An Eraser and a Maze is the first Modest Mouse album since the passing of founding drummer Jeremiah Green. Trading the polished sound of 2021's The Golden Casket for an instinctive approach, frontman Isaac Brock allowed himself a "no-filter" creative process. The album, featuring touring drummer Damon Cox, also brings the indie legends back to Brock's own label, Glacial Pace. Brock says he went more instinctual when writing An Eraser and a Maze: “I just turned my filter off more and just let it all happen,” he explained in a press release.

Brock contemplates mortality on songs like the Somnolent acoustic ballad “Remember Yourself,” which offers a lot of advice you’ve heard before. On the hi-fi folktune “Dogbed in Heaven/Give It a Skeleton,” he ponders over his bucket list and how much he’ll be missed in death, but the main take home is that Brock’s tense, edgy voice still sounds just as powerful as it did on Good News for People Who Love Bad News. Producer Justin Raisen brings some haunted sleek, moody, and slightly cinematic sounds via “Rotten Fruit,” also stating: “Inside of every grave I know I’ve found a favorite friend.” Both the vocal feature and the overblown bass track feel disjointed, representing a strained attempt at novelty that ultimate functions as mere filler.
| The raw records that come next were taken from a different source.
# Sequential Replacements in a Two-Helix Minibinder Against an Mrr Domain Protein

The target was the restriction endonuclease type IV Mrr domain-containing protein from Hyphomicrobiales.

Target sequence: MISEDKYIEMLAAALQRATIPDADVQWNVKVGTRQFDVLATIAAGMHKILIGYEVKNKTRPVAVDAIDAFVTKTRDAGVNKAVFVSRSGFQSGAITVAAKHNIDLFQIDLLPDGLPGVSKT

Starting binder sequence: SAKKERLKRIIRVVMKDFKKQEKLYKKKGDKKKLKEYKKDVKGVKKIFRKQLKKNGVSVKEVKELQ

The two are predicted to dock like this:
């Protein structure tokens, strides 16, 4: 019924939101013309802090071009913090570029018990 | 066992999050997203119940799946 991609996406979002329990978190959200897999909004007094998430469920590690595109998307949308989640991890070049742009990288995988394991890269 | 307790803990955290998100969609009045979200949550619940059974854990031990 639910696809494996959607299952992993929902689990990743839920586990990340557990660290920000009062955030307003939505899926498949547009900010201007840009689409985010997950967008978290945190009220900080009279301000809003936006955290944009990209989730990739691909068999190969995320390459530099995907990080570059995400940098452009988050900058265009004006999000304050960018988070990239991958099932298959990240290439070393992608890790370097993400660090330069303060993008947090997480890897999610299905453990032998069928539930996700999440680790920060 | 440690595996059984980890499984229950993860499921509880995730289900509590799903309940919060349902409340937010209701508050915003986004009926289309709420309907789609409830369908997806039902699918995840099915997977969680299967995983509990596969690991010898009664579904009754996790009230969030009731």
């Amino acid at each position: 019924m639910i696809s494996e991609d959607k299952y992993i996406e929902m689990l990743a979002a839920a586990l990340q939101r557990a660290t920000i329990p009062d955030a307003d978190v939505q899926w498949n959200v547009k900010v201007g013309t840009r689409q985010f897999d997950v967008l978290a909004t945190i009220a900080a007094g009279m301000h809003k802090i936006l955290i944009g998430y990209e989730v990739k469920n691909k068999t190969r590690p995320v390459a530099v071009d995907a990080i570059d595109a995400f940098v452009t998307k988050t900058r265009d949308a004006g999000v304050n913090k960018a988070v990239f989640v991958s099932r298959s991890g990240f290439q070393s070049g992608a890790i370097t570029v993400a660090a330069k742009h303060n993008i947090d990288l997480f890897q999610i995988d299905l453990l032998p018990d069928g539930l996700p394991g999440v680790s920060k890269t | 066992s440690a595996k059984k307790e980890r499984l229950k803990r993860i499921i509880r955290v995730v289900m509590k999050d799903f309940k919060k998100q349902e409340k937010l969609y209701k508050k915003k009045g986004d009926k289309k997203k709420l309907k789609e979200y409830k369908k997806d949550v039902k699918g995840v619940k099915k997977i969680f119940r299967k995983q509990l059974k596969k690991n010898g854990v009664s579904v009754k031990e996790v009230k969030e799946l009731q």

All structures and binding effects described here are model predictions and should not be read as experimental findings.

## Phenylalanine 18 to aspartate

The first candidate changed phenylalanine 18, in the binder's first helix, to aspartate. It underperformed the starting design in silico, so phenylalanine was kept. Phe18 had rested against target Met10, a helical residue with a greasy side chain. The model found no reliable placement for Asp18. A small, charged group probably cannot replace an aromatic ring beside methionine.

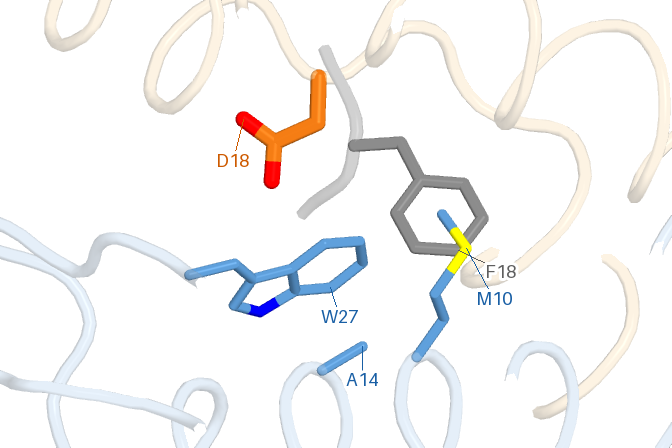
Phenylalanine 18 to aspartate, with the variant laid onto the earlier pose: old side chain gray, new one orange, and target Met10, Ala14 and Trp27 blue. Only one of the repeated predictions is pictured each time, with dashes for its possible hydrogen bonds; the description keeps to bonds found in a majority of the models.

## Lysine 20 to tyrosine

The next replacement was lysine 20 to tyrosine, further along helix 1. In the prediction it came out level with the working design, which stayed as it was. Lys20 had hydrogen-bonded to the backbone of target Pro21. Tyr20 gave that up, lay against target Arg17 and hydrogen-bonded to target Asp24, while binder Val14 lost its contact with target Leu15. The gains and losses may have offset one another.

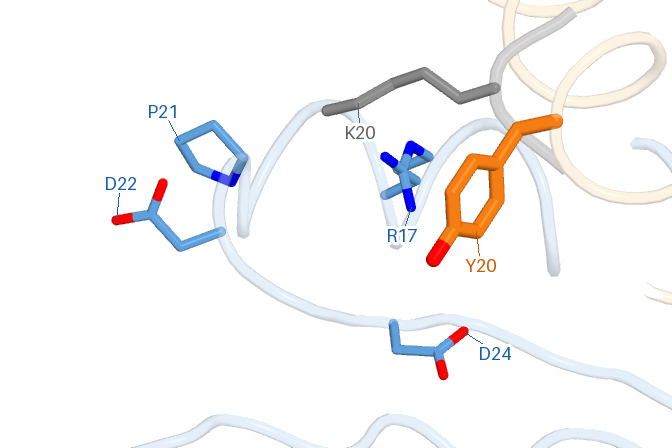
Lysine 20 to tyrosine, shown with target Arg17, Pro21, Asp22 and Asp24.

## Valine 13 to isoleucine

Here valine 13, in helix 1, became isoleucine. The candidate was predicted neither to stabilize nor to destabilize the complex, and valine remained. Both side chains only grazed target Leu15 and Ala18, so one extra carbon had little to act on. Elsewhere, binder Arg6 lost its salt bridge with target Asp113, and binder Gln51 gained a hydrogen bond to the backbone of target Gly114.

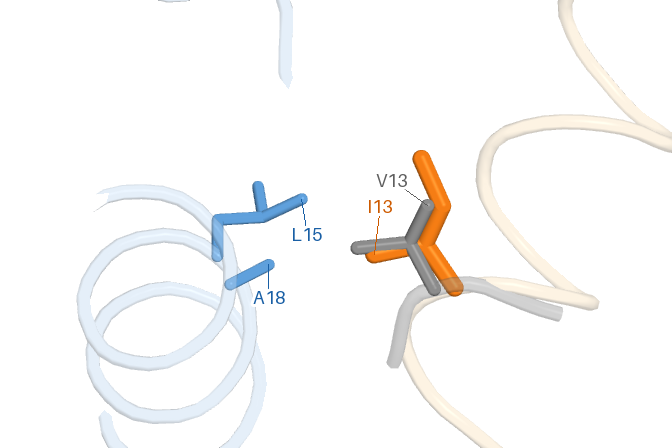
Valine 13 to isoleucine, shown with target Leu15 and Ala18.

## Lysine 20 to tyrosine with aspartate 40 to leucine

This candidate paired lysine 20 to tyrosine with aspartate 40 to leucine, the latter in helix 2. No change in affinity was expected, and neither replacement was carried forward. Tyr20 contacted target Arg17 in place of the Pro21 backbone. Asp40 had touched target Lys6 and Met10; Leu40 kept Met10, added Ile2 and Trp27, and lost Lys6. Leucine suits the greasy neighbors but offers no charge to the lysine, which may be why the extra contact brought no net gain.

Often, An Eraser and a Maze leaves you wishing Modest Mouse had polished their unvarnished moments, especially as the forgettable backing tracks easily fade into the background.—a few exceptions are Janet Weiss ’kinetic drums on “Look How Far…” and Russell Higbee’s melodic bass that takes the forefront on the serene closer, “Impossible Somedays.” Brock almost gets there on the reverb-soaked “Third Side Of The Moon,” singing in what sounds like genuinely drunk mourning: “My heart pumped faster than could possibly beright/I read in a magazine the day before you only get so many thumps in your whole life.” Unlike his early-career reflections, Brock’s current outlook on his life is defined by a clear awareness of the lasting impact he will leave behind. —“Sooner than I hope, but I hope I’m wrong,” he clarifies.
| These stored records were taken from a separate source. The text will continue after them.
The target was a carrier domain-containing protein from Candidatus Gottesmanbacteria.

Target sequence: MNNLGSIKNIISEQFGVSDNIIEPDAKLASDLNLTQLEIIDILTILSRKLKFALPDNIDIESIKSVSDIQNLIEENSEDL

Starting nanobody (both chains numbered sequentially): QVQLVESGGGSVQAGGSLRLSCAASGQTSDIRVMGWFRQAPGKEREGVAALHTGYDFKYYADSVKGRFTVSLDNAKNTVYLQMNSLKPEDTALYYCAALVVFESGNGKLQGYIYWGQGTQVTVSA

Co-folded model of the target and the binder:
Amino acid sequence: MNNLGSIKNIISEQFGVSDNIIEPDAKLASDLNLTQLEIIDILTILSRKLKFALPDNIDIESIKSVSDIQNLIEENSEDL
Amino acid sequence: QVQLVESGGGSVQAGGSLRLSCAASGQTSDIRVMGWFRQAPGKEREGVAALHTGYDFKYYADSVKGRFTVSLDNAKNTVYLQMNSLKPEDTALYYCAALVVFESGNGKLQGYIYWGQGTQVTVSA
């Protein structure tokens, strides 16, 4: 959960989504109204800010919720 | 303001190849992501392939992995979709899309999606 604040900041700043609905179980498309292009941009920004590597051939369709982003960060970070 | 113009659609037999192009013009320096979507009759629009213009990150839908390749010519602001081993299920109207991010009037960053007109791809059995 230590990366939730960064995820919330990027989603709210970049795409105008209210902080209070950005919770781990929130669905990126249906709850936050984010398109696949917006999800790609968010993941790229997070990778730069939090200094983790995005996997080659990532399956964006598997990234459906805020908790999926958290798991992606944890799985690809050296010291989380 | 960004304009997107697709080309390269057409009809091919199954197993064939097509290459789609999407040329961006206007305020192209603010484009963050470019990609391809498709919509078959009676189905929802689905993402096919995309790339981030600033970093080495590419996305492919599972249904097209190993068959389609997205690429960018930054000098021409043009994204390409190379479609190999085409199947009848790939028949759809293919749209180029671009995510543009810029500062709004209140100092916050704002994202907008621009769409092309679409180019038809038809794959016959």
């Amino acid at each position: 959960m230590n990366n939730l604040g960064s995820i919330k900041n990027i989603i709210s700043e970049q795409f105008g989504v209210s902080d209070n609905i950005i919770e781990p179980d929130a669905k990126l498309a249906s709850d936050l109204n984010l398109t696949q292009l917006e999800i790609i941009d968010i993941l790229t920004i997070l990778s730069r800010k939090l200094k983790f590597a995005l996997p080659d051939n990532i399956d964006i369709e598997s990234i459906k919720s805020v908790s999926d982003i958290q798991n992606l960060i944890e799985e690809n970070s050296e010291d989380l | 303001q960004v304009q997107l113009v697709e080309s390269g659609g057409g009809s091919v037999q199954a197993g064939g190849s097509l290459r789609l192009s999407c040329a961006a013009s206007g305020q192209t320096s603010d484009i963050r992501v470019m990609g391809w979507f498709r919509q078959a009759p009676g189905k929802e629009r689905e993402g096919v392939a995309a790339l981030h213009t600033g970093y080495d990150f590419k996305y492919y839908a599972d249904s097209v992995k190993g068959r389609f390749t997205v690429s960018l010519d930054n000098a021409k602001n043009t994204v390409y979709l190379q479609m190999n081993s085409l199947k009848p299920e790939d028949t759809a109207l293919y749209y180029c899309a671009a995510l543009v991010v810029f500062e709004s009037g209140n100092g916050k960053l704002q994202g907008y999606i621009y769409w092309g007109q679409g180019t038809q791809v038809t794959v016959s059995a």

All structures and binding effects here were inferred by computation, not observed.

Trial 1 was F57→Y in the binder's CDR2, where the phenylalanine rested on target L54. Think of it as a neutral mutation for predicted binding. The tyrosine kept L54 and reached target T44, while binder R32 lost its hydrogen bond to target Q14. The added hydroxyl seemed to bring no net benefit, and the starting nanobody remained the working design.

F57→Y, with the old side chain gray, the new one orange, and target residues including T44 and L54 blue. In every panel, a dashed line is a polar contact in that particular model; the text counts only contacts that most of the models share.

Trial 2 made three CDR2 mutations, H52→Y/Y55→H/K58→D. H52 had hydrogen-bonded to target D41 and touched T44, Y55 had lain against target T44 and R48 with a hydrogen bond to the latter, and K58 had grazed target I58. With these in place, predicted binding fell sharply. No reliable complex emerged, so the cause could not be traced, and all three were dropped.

On An Eraser and a Maze, Brock navigates the intricate relationship to rock stardom with these hazards in mind The album’s catchy, high-energy opener, “Picking Dragons ’Pockets,” could easily become Modest Mouse's first major radio hit of the decade. In it, Isaac Brock vents his frustration over the music industry commercializing his art: “Well they’ll go crazy if you don’t go crazy somehow/And I’m not crazy ‘bout what they’re so crazy ‘bout now,” he sings between mallet percussion riffs, wondering how many ill-fated anecdotes he has left into him to translate into song. “I can’t believe how long I’ve wanted to be living in the past,” he belts feverishly alongside the prodding guitar riffs of “Look How Far…,” offering fleeting yet vibrant proof that he can still channel his untamed drive. If the band intends to evoke nostalgia, they cleverly do so with a light touch, perfectly illustrated on the ramshackle jam of the mid-album highlight. “Speak ‘N Spell (Or Not).” Guitar riffs and group chants embellish Brock’s reflections on his perpetual trajectory, though he does seem to root them in gratitude for the process: “Life is fucking awesome and I know that it is/I know this because I’m living it” feels like some sort of positive evolution. Brock has spent his whole career in turbulent waters. Maybe he’s learned a thing or two about navigating them.